Na década de 1950 foi uma relação muito forte. Em parte este embate foi alimentado pela posição dos marxistas soviéticos de busca de uma posição marxista mesmo em questões para as quais a opção pelo marxismo não era suficiente para definir de maneira unívoca qual posição adotar. Como consequência, não existiu uma correlação direta entre a condição de marxista e a posição adotada nesta controvérsia. Neste caso, como em muitos outros da história do século XX, é mais correto falar de marxismos, no plural, que de marxismo, no singular.

O campo da história das ciências parece pouco desenvolvido no Brasil, Isso é verdade? Quais são os principais polos de pesquisa no país? Sobre que áreas da ciência os historiadores brasileiros mais se debruçam?

Creio que esta apreciação não procede. Uma evidência disto é que em julho de 2017 será realizado no Rio de Janeiro a 25a edição do congresso internacional mais importante da área.

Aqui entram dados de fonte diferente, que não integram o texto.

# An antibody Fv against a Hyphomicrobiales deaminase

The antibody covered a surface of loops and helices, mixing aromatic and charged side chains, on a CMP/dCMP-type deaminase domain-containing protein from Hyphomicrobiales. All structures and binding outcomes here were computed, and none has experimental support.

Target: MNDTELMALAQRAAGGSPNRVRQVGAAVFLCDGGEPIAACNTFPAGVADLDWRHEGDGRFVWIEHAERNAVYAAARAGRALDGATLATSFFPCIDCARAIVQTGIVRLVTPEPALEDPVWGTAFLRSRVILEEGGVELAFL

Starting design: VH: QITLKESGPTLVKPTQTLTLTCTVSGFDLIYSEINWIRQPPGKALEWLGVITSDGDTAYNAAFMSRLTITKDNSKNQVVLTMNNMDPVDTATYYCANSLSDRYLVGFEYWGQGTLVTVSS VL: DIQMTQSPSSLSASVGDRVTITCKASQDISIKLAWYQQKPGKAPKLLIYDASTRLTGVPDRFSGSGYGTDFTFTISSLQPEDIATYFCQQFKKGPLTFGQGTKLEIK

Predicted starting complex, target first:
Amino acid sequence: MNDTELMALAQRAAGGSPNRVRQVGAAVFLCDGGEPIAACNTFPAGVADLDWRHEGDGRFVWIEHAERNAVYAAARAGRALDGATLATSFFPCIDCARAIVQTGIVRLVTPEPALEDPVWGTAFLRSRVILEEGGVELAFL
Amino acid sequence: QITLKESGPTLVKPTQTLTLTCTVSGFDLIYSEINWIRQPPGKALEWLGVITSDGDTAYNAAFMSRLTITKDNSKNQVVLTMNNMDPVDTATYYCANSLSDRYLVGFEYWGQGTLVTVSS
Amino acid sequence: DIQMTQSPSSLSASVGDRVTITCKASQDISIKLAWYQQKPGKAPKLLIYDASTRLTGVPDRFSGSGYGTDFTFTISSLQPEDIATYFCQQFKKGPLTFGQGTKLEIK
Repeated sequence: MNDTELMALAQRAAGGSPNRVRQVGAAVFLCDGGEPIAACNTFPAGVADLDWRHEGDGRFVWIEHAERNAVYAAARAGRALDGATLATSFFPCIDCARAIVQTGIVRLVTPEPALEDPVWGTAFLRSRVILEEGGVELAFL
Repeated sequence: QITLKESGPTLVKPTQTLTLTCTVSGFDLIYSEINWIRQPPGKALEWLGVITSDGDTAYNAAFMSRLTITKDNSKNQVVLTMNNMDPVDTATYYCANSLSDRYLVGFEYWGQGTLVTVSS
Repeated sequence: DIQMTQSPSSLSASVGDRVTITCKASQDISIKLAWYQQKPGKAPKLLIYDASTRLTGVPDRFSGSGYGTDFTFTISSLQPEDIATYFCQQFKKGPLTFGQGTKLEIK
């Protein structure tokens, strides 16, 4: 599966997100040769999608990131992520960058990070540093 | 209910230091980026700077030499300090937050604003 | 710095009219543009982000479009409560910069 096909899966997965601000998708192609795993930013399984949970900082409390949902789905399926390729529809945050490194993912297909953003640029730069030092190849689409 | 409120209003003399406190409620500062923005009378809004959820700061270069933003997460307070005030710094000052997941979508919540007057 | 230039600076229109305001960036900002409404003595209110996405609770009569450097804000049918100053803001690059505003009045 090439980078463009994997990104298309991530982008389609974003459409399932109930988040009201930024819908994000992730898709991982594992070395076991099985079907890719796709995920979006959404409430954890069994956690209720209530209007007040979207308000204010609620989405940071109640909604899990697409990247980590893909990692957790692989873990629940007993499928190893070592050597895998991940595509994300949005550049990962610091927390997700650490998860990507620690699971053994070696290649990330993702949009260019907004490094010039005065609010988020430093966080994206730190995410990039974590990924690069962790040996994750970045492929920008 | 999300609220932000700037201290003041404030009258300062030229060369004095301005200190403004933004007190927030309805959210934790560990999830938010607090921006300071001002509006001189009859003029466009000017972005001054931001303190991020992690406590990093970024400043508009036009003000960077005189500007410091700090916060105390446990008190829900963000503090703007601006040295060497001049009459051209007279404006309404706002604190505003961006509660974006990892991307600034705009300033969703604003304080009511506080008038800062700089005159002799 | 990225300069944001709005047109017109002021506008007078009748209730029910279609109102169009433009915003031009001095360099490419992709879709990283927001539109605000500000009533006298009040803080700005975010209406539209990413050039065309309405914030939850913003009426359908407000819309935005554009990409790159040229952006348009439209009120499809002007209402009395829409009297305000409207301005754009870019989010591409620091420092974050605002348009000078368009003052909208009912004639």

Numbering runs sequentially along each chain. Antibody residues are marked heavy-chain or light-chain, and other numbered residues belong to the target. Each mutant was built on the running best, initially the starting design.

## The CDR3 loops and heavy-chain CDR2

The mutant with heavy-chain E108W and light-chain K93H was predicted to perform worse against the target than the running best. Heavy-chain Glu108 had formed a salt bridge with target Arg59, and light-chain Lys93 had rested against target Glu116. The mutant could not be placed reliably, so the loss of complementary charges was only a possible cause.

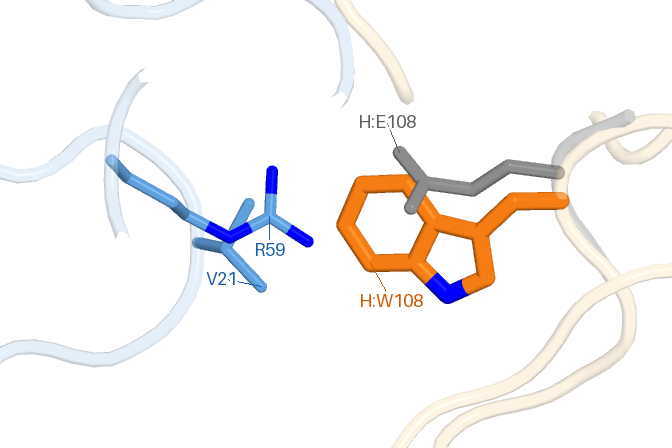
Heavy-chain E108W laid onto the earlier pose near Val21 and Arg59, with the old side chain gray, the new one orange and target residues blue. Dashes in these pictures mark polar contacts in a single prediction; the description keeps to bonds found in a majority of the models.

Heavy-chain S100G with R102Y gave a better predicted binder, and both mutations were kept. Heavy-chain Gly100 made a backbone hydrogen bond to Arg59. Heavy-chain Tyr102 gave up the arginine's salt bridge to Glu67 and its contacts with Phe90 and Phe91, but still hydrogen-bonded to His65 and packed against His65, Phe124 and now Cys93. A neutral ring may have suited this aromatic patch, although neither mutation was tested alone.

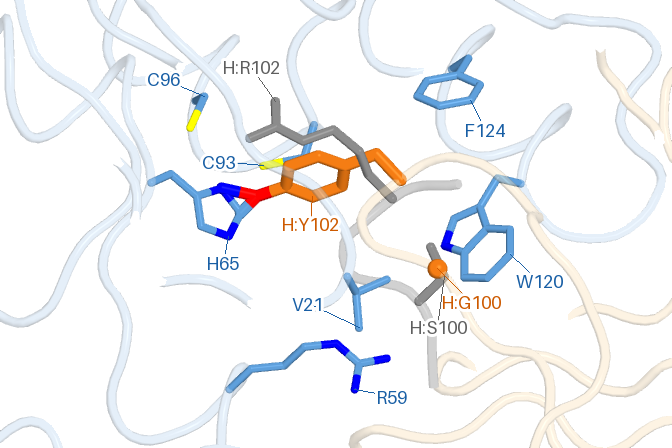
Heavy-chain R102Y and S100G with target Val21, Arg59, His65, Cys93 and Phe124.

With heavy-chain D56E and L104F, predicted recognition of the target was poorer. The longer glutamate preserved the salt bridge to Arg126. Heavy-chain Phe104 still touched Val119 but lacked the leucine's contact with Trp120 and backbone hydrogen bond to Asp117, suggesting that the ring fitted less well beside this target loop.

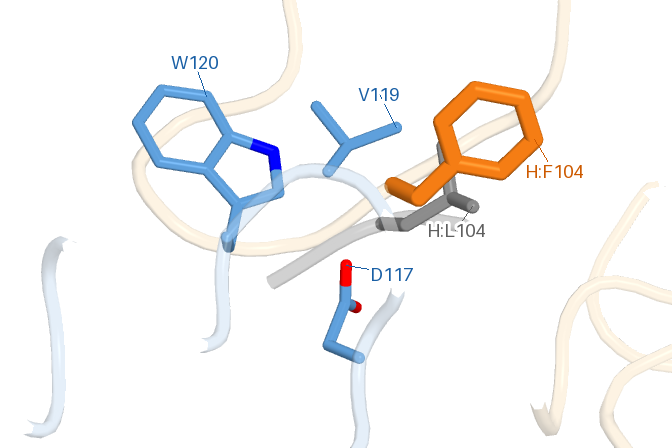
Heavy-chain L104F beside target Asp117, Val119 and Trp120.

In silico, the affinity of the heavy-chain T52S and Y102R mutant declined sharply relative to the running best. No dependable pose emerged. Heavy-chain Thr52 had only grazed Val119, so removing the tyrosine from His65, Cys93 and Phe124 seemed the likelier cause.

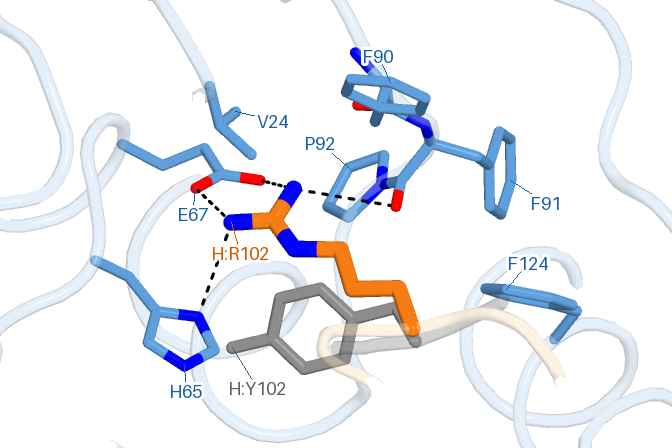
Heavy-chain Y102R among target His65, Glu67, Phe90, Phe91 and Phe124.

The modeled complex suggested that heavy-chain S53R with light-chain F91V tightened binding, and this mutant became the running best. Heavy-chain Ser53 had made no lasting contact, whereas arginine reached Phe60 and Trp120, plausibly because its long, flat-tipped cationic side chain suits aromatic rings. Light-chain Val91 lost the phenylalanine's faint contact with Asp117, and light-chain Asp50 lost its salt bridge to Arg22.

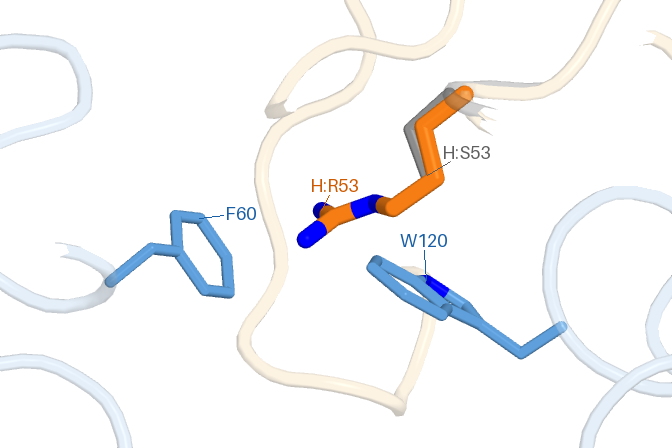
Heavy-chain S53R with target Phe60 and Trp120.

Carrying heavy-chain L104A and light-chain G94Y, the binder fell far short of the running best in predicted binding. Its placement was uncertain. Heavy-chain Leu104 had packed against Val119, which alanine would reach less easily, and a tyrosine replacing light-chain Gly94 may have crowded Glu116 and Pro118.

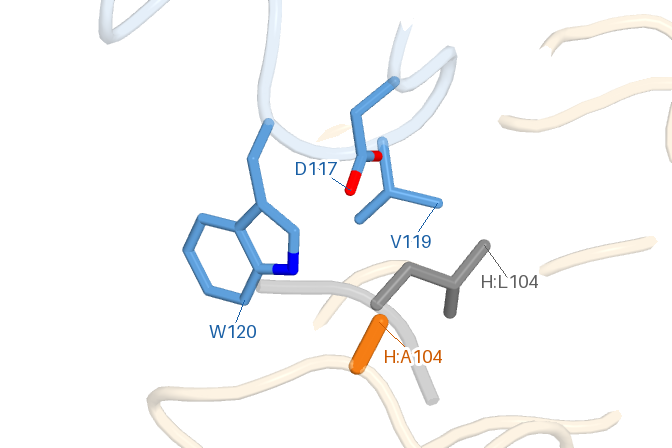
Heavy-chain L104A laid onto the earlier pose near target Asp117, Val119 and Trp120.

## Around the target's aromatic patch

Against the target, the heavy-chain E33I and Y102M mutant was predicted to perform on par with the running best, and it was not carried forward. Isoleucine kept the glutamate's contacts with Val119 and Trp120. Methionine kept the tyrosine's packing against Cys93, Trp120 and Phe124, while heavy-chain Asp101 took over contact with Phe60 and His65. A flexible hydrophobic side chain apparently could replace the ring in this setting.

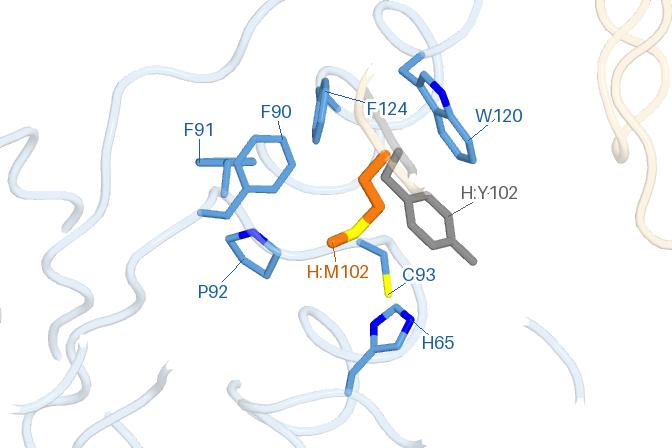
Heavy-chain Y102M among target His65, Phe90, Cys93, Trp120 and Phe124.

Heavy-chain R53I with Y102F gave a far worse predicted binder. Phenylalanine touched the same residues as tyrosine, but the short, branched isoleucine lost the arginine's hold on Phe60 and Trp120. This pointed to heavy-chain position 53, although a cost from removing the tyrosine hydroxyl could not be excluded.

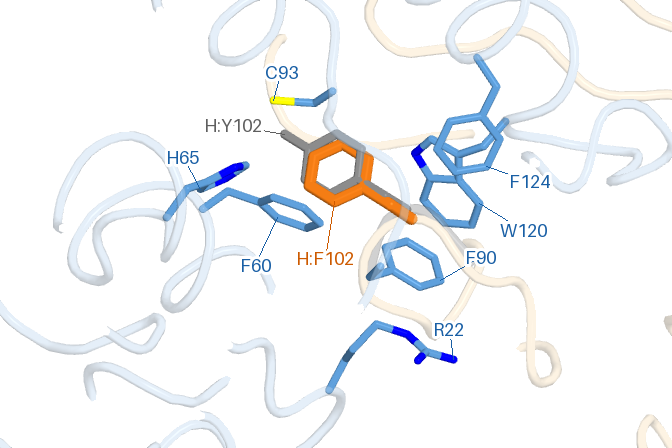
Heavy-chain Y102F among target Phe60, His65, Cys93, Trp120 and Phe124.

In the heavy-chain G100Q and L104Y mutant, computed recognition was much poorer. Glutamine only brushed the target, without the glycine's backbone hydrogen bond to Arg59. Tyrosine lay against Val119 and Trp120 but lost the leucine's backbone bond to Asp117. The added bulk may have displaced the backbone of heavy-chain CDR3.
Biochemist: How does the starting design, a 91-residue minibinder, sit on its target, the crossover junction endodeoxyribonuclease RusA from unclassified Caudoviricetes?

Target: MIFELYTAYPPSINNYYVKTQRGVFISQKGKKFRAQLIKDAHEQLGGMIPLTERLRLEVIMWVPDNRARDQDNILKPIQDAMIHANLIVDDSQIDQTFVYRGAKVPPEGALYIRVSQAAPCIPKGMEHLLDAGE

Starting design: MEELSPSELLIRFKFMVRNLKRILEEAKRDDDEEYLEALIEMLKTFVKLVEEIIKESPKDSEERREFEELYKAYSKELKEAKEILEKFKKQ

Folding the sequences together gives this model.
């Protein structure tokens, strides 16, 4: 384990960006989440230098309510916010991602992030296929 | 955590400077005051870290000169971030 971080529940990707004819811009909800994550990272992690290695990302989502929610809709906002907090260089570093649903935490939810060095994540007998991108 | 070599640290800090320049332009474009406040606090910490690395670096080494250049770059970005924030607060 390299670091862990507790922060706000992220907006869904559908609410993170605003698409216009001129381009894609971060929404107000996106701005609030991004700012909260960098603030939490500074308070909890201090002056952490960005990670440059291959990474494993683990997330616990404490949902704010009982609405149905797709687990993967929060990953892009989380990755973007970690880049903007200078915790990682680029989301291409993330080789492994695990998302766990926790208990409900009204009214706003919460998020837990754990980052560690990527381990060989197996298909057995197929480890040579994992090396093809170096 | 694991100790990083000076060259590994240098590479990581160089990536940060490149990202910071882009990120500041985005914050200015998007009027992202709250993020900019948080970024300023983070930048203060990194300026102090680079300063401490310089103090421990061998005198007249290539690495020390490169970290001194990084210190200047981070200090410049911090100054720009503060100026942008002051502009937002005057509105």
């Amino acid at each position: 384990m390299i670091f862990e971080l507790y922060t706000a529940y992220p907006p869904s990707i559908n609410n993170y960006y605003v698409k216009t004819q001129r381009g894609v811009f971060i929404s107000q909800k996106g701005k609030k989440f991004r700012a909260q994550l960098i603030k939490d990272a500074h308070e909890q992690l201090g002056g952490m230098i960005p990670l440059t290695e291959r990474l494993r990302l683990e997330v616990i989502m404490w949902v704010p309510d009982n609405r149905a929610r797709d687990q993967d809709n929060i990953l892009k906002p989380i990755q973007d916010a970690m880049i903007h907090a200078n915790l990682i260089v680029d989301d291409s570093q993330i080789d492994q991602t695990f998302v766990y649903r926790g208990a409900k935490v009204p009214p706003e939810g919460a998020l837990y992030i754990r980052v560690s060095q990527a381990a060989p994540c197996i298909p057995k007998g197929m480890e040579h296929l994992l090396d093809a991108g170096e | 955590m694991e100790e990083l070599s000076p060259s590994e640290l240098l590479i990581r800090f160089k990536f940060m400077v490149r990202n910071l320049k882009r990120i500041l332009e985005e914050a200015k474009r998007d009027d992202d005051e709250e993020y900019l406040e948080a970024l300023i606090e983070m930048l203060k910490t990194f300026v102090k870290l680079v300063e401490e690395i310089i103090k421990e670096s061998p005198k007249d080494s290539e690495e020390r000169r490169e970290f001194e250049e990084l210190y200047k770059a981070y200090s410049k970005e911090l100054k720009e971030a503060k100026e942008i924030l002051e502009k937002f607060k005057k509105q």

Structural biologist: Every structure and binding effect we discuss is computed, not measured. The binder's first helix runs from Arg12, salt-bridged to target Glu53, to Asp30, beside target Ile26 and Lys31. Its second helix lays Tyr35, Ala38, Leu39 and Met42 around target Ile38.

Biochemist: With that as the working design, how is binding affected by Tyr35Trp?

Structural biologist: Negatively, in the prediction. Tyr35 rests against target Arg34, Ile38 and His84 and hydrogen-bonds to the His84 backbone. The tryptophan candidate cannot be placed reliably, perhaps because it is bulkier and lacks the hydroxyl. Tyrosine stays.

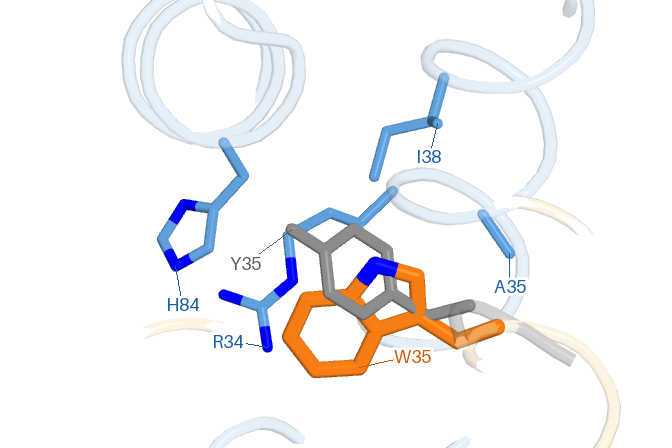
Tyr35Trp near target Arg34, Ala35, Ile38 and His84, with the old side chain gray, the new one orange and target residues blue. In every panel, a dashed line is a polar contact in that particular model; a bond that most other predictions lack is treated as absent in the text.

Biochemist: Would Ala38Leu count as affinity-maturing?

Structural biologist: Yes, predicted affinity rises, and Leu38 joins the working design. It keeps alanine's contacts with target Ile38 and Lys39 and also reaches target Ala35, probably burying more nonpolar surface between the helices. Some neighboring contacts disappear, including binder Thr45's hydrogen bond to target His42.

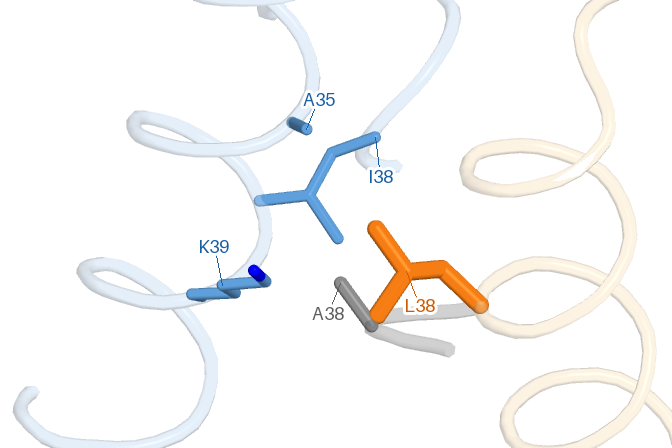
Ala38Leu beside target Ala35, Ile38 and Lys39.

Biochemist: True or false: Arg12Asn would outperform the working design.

Este congresso é realizado a cada 4 anos, e a sua vinda para o Brasil, em sua primeira edição no hemisfério sul, foi um reconhecimento do prestígio dos historiadores da ciência brasileiros. Ademais, temos uma sociedade científica, a Sociedade Brasileira de História da Ciência (http://www.sbhc.org.br/), que eu já tive a honra de presidir, que tem mais de 3 décadas de atividades ininterruptas, publicando revistas e com um seminário nacional a cada 2 anos.

A propósito, esta entidade posicionou-se firmemente contra o pretendido impeachment da presidente Dilma. Os polos mais fortes, com oferta regular de cursos de pós-graduação estão em São Paulo, com cursos na USP, PUC, UFABC e Unicamp; no Rio de Janeiro, com cursos na UFRJ (dois programas) e na Fiocruz); na Bahia, com curso na UFBa-UEFS; e em Minas Gerais, na UFMG. Muito desta pesquisa está voltada para a história da ciência no Brasil, particularmente séculos XIX e XX, mas também para a pesquisa em história da ciência em geral. Como exemplo, no caso do meu livro sobre os dissidentes quânticos, parte desta história se passou no Brasil, mas a maior parte nos EUA e Europa.